-------- TASK DATA --------

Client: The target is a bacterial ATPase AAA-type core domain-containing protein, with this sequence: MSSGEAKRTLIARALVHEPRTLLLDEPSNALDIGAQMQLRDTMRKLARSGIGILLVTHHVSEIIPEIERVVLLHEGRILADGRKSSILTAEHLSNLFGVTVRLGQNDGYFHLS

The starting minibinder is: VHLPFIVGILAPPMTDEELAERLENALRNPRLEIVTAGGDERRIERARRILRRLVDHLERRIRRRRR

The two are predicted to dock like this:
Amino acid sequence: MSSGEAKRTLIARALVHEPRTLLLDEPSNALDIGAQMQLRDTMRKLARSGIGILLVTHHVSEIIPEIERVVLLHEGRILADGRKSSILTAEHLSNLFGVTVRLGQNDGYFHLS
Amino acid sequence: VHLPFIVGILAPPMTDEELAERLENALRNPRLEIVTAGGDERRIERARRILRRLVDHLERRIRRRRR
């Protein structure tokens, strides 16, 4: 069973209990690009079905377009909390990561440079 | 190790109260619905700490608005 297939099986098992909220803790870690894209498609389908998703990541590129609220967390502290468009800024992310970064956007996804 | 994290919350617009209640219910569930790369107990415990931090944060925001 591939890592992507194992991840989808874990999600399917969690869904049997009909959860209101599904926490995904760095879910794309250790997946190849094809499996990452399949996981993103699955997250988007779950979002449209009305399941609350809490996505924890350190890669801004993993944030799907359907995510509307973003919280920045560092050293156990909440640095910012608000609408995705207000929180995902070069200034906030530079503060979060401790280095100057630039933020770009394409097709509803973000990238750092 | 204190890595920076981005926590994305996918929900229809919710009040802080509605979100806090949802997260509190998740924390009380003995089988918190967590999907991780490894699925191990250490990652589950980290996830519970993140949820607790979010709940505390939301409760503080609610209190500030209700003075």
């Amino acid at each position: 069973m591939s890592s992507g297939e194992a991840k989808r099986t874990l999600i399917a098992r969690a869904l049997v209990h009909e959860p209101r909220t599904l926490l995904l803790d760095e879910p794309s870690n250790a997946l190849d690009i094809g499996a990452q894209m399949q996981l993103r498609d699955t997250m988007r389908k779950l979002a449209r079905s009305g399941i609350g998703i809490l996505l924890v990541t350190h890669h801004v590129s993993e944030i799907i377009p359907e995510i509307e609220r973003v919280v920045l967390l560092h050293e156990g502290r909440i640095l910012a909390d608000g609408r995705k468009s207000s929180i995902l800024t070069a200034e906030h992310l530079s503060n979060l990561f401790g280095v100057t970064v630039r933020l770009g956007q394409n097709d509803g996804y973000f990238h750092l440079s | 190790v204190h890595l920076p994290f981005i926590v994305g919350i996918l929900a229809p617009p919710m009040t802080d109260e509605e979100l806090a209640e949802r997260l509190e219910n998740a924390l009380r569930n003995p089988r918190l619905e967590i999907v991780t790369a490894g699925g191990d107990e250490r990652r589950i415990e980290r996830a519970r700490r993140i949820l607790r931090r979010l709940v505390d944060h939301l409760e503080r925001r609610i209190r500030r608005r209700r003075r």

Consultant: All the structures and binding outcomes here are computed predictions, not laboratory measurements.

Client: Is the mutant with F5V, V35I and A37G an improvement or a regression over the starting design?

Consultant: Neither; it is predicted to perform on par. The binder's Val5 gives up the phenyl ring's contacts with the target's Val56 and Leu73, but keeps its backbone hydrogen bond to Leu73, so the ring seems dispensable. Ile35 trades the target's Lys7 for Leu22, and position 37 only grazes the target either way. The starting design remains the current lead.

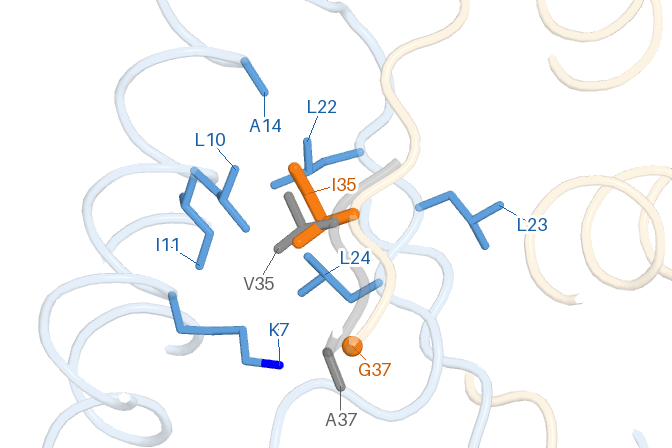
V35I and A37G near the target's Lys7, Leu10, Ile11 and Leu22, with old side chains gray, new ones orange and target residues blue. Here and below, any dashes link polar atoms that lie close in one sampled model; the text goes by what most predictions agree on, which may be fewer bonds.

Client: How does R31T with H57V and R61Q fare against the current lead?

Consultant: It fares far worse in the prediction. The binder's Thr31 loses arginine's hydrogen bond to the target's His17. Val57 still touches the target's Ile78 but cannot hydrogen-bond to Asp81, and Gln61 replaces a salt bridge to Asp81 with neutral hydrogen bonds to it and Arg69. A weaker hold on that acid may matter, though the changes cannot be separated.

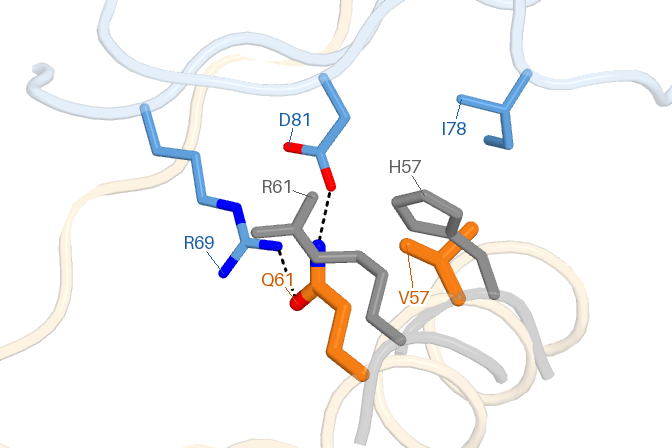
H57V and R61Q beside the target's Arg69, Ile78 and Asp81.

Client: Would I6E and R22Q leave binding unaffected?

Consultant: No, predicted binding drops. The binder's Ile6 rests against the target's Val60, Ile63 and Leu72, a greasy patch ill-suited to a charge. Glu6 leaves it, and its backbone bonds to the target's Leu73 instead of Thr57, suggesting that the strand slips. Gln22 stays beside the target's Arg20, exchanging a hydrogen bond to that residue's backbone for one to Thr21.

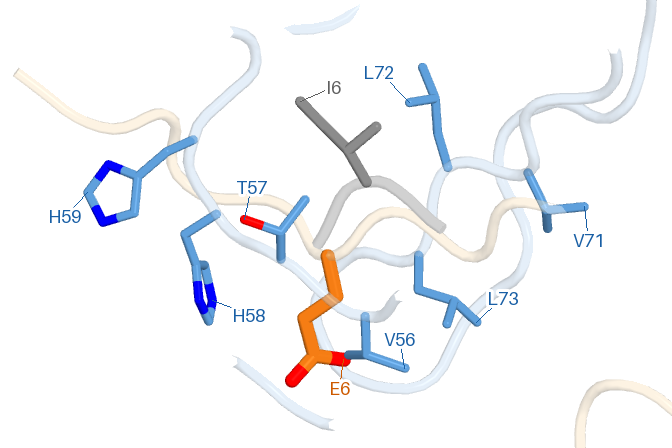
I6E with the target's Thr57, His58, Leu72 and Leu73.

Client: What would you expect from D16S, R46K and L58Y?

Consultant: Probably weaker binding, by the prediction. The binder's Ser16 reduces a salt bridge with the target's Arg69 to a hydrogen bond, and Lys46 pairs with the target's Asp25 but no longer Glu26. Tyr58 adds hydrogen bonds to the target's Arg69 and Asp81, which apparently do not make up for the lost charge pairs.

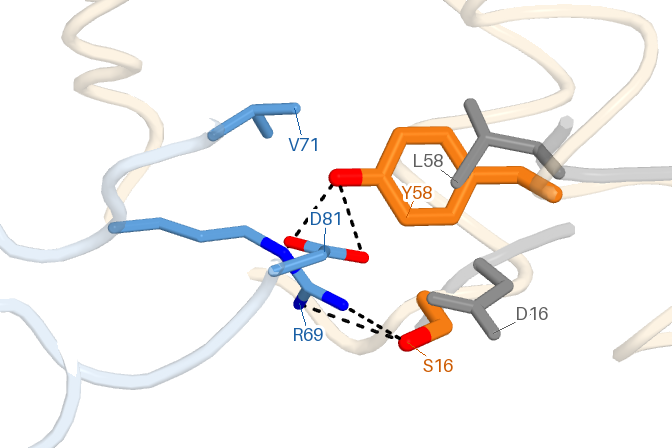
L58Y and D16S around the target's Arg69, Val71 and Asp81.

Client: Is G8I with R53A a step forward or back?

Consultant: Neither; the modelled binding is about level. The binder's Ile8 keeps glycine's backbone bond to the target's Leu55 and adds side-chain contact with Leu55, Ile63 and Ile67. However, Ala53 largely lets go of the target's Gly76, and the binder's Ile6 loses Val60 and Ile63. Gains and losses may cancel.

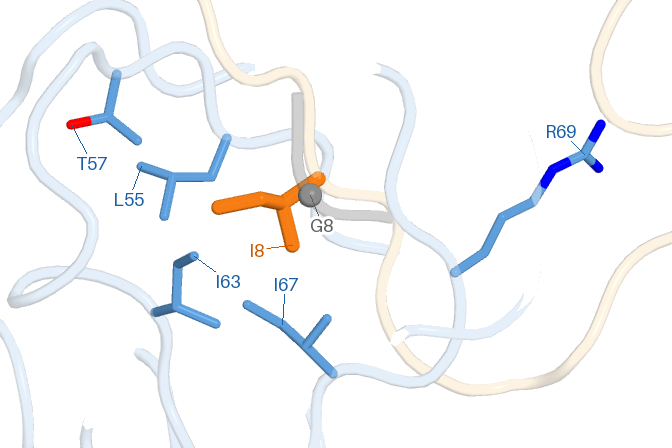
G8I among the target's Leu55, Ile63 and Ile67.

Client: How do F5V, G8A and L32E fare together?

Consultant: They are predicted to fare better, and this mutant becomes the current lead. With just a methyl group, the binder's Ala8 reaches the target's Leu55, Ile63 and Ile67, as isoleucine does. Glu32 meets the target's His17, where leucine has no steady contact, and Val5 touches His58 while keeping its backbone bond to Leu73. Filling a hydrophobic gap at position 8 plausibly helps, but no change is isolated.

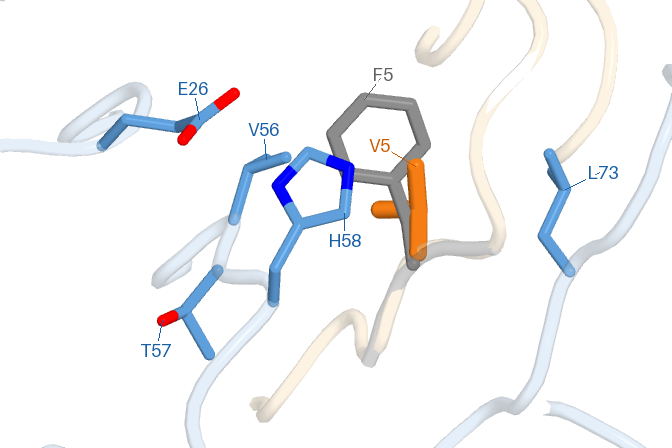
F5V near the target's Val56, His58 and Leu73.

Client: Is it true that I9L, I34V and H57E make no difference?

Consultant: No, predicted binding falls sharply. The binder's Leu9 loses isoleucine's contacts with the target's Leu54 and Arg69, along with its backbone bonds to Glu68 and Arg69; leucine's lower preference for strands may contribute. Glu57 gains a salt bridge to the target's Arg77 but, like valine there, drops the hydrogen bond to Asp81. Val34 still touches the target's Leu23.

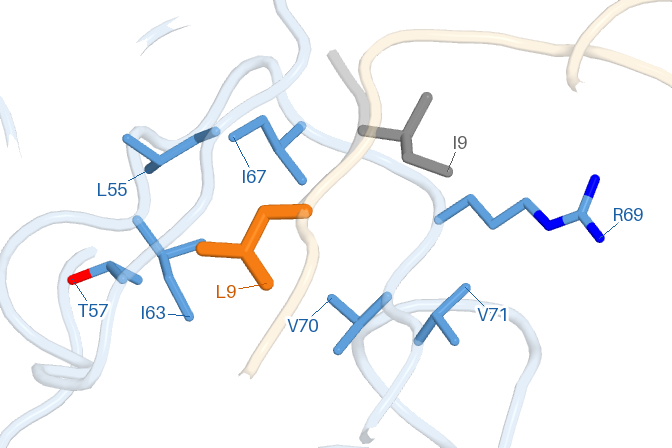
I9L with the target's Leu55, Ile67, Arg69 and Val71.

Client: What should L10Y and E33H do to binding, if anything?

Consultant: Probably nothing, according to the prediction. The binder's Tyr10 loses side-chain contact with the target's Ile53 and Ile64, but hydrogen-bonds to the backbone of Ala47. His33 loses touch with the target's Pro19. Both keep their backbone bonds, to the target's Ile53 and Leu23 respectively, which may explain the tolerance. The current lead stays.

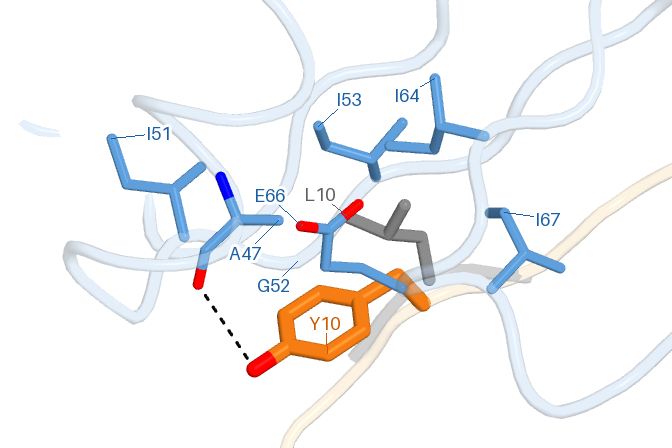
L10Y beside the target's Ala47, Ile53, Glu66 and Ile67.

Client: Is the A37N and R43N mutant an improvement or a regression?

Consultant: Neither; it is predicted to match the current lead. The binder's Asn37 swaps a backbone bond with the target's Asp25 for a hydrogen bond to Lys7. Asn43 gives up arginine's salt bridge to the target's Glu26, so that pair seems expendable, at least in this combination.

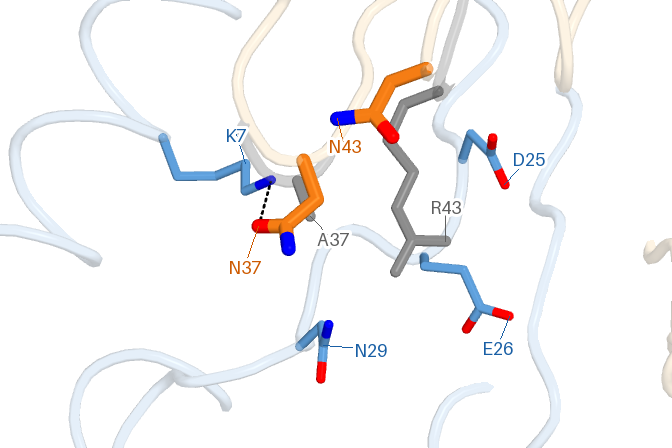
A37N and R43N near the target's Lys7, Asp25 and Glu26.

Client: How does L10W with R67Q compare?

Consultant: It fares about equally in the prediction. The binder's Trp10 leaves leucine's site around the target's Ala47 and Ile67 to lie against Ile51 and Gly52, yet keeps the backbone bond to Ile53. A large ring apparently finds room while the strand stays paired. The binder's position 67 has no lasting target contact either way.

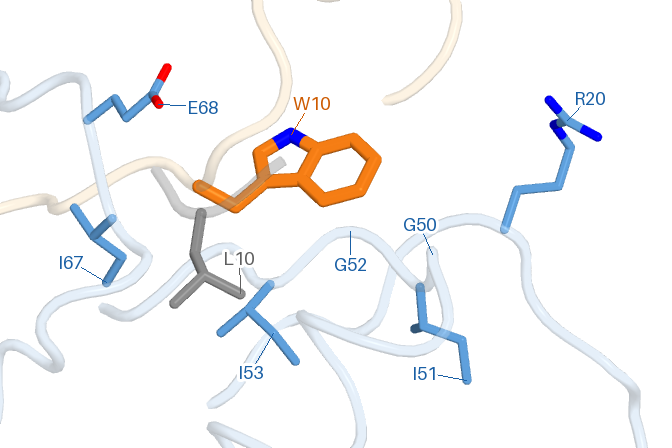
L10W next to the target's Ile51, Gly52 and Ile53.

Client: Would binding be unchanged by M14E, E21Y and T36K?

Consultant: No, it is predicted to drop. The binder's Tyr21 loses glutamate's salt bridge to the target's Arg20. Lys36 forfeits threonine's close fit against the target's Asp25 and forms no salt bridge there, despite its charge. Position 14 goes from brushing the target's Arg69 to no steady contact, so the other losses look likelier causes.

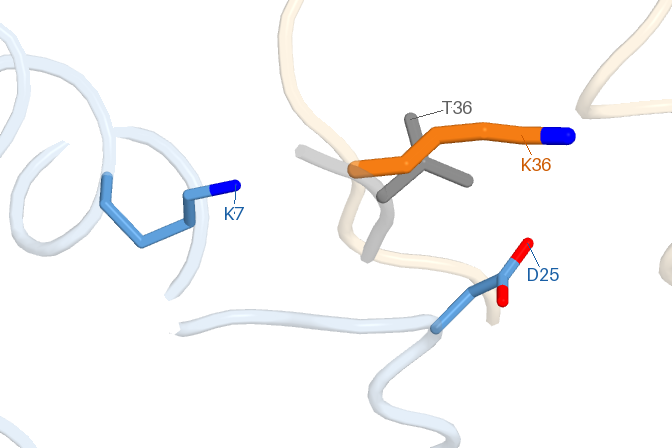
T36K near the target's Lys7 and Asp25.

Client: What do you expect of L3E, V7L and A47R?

--------

**TASK ITEM**
Reproduce the records above exactly, but only from the line with "F5V near the target's Val56, His58 and Leu73." up to and including the line with "Client: What should". Leave the pictures out.

**ANSWER SPACE**
F5V near the target's Val56, His58 and Leu73.

Client: Is it true that I9L, I34V and H57E make no difference?

Consultant: No, predicted binding falls sharply. The binder's Leu9 loses isoleucine's contacts with the target's Leu54 and Arg69, along with its backbone bonds to Glu68 and Arg69; leucine's lower preference for strands may contribute. Glu57 gains a salt bridge to the target's Arg77 but, like valine there, drops the hydrogen bond to Asp81. Val34 still touches the target's Leu23.

I9L with the target's Leu55, Ile67, Arg69 and Val71.

Client: What should L10Y and E33H do to binding, if anything?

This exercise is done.